Repeat exactly the lines of the records below, starting at the line containing "Y55R near target A47, I48, S49, Y56 and E63." and ending at the line containing "R64M and E56A". Leave the pictures out.

Dataset excerpts →

++++++++++++++++++++

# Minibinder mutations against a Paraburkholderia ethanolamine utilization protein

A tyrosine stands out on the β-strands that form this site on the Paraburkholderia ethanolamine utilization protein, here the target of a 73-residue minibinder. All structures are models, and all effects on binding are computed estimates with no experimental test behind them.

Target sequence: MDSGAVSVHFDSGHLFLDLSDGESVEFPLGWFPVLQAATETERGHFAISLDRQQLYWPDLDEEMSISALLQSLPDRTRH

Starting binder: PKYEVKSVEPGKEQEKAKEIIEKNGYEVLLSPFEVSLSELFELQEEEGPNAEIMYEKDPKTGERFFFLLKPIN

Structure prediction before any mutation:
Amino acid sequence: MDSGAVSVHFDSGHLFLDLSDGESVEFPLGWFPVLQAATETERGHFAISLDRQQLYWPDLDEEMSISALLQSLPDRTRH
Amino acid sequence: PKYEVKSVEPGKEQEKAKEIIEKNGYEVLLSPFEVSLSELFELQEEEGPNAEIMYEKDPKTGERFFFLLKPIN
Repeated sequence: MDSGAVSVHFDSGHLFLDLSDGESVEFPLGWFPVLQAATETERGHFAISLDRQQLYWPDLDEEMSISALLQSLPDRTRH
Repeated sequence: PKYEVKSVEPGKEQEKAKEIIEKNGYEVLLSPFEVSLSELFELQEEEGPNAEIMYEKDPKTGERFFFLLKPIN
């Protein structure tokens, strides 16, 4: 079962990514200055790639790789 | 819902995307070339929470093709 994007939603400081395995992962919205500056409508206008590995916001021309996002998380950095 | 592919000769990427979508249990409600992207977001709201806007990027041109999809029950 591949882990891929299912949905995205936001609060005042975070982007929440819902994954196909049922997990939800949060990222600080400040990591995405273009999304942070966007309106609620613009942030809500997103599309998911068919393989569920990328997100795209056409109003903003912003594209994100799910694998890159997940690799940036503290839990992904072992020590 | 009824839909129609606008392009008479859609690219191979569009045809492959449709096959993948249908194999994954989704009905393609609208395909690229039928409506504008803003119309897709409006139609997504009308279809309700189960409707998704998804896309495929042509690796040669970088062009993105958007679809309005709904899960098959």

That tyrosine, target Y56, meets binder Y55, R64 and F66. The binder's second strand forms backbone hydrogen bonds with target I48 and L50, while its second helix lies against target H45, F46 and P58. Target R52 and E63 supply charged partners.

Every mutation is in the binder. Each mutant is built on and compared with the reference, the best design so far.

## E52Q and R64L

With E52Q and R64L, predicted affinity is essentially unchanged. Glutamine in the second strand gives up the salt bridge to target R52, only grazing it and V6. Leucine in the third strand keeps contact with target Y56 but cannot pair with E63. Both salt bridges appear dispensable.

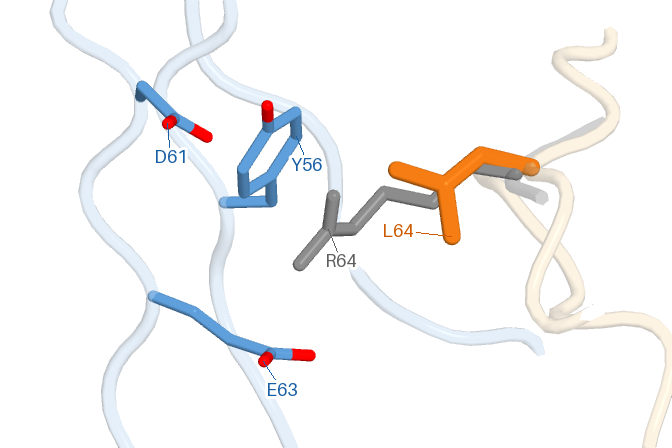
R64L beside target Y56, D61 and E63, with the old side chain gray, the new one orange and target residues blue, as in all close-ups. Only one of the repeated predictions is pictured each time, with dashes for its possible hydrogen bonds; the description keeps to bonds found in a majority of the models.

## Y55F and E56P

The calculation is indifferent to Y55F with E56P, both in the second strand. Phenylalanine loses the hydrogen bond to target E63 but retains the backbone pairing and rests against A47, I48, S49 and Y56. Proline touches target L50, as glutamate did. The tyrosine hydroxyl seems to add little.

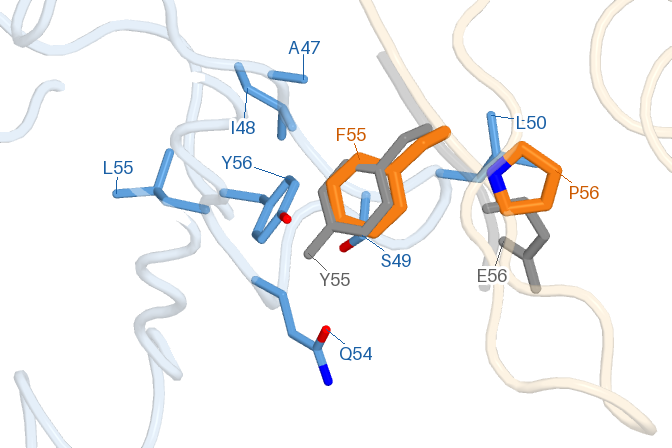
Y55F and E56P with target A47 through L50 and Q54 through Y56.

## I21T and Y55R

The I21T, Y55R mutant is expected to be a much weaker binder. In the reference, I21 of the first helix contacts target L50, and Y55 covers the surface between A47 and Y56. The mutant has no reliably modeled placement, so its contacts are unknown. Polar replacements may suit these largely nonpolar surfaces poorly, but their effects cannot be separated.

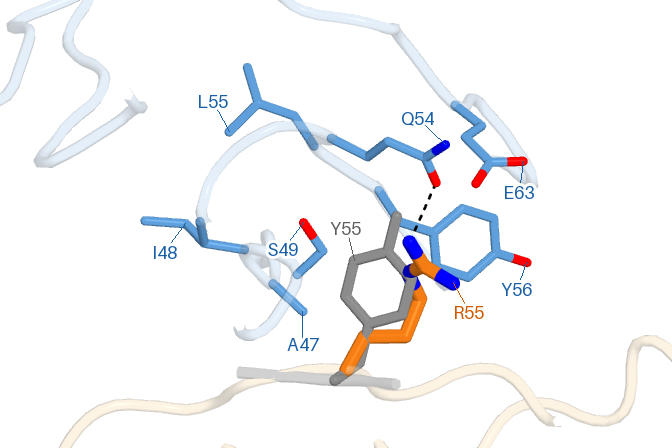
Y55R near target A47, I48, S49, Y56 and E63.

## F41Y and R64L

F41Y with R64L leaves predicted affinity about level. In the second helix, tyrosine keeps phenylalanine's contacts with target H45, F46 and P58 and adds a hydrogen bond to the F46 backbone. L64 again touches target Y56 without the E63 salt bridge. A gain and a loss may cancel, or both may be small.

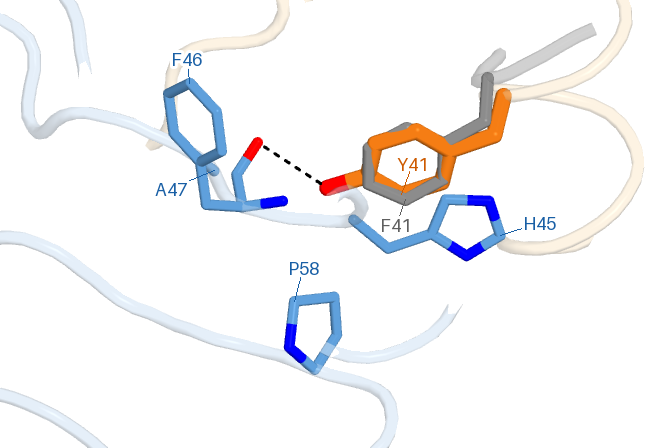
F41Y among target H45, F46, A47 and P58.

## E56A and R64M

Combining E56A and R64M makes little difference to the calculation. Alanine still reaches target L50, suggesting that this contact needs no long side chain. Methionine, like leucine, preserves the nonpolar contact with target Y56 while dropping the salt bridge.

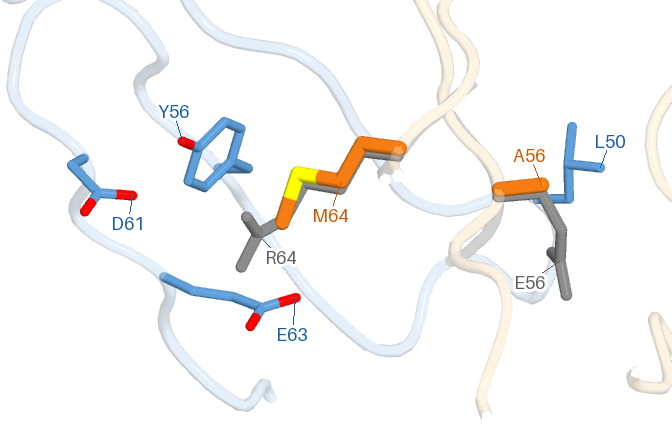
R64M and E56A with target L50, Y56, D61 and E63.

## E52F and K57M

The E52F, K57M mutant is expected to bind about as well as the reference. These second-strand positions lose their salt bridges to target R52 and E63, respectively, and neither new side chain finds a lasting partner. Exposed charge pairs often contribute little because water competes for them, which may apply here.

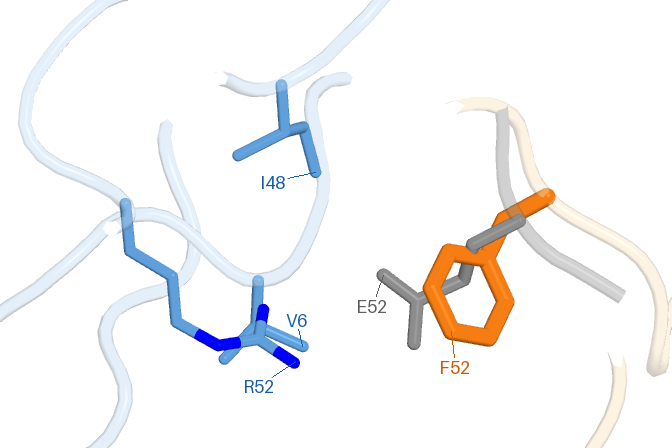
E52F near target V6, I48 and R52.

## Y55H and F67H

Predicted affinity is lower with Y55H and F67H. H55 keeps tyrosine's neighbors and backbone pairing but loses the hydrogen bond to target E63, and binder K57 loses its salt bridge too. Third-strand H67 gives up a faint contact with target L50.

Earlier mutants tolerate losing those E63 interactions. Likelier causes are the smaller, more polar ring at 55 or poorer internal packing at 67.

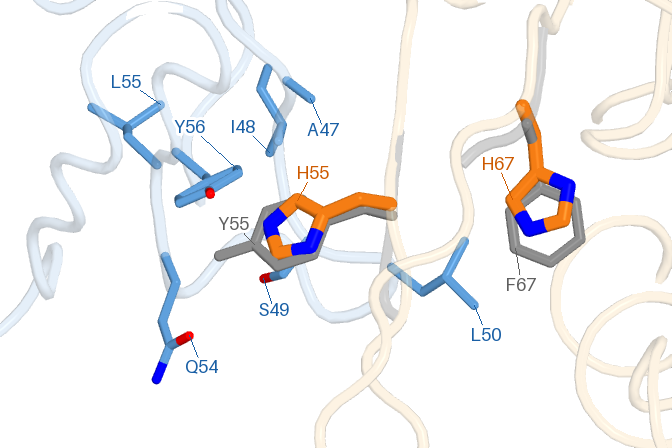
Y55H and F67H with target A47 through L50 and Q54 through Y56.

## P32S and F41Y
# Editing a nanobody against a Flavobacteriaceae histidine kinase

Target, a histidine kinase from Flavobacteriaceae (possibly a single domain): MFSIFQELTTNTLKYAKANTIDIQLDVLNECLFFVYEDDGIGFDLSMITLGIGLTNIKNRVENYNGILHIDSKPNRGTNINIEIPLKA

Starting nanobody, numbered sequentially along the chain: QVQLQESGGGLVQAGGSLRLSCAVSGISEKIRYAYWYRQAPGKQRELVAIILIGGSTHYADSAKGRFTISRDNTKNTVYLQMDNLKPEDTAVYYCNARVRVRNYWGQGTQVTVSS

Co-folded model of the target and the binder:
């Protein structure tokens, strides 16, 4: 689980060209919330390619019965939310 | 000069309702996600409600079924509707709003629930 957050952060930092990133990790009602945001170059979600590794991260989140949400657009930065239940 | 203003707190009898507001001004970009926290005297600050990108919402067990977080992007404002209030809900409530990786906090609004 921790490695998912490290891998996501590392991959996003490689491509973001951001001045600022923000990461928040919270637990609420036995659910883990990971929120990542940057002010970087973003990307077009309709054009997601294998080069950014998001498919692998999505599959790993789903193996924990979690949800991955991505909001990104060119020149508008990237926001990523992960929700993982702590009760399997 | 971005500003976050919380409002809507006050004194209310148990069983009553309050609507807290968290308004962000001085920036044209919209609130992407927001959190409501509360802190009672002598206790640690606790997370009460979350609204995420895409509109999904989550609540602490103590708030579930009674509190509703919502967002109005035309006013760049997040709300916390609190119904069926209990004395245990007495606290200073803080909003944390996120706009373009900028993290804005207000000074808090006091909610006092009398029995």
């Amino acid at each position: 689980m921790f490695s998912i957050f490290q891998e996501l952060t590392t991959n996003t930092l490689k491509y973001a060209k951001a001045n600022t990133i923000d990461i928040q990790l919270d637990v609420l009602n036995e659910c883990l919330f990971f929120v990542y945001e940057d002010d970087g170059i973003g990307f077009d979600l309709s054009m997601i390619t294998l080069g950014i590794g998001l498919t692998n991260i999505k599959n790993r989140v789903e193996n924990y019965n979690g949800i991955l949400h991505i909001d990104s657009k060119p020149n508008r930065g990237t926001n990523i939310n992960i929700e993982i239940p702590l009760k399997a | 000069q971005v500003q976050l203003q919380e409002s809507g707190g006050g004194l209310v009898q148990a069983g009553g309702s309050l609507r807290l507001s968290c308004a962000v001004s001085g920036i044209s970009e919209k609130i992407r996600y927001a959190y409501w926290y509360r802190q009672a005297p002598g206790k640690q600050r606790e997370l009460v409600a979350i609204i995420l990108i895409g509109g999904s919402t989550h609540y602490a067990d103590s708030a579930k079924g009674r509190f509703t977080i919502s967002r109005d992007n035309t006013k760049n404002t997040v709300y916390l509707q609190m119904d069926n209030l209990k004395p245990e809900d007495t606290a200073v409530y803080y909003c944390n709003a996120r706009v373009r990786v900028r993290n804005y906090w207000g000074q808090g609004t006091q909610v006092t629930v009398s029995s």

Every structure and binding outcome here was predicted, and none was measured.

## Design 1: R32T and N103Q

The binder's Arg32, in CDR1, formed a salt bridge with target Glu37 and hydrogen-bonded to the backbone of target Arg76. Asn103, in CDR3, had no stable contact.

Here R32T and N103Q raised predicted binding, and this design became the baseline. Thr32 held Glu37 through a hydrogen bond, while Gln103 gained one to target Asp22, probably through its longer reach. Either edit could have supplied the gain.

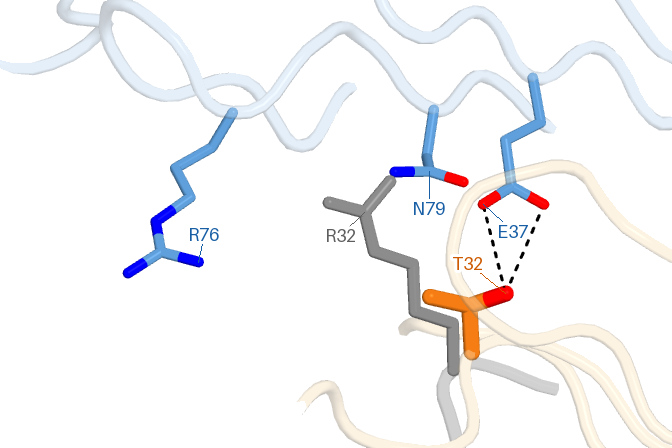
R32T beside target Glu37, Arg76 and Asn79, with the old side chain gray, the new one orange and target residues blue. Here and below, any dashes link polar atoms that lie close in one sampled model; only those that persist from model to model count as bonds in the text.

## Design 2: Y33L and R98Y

++++++++++++++++++++

WRITTEN ANSWER →
Y55R near target A47, I48, S49, Y56 and E63.

## F41Y and R64L

F41Y with R64L leaves predicted affinity about level. In the second helix, tyrosine keeps phenylalanine's contacts with target H45, F46 and P58 and adds a hydrogen bond to the F46 backbone. L64 again touches target Y56 without the E63 salt bridge. A gain and a loss may cancel, or both may be small.

F41Y among target H45, F46, A47 and P58.

## E56A and R64M

Combining E56A and R64M makes little difference to the calculation. Alanine still reaches target L50, suggesting that this contact needs no long side chain. Methionine, like leucine, preserves the nonpolar contact with target Y56 while dropping the salt bridge.

R64M and E56A with target L50, Y56, D61 and E63.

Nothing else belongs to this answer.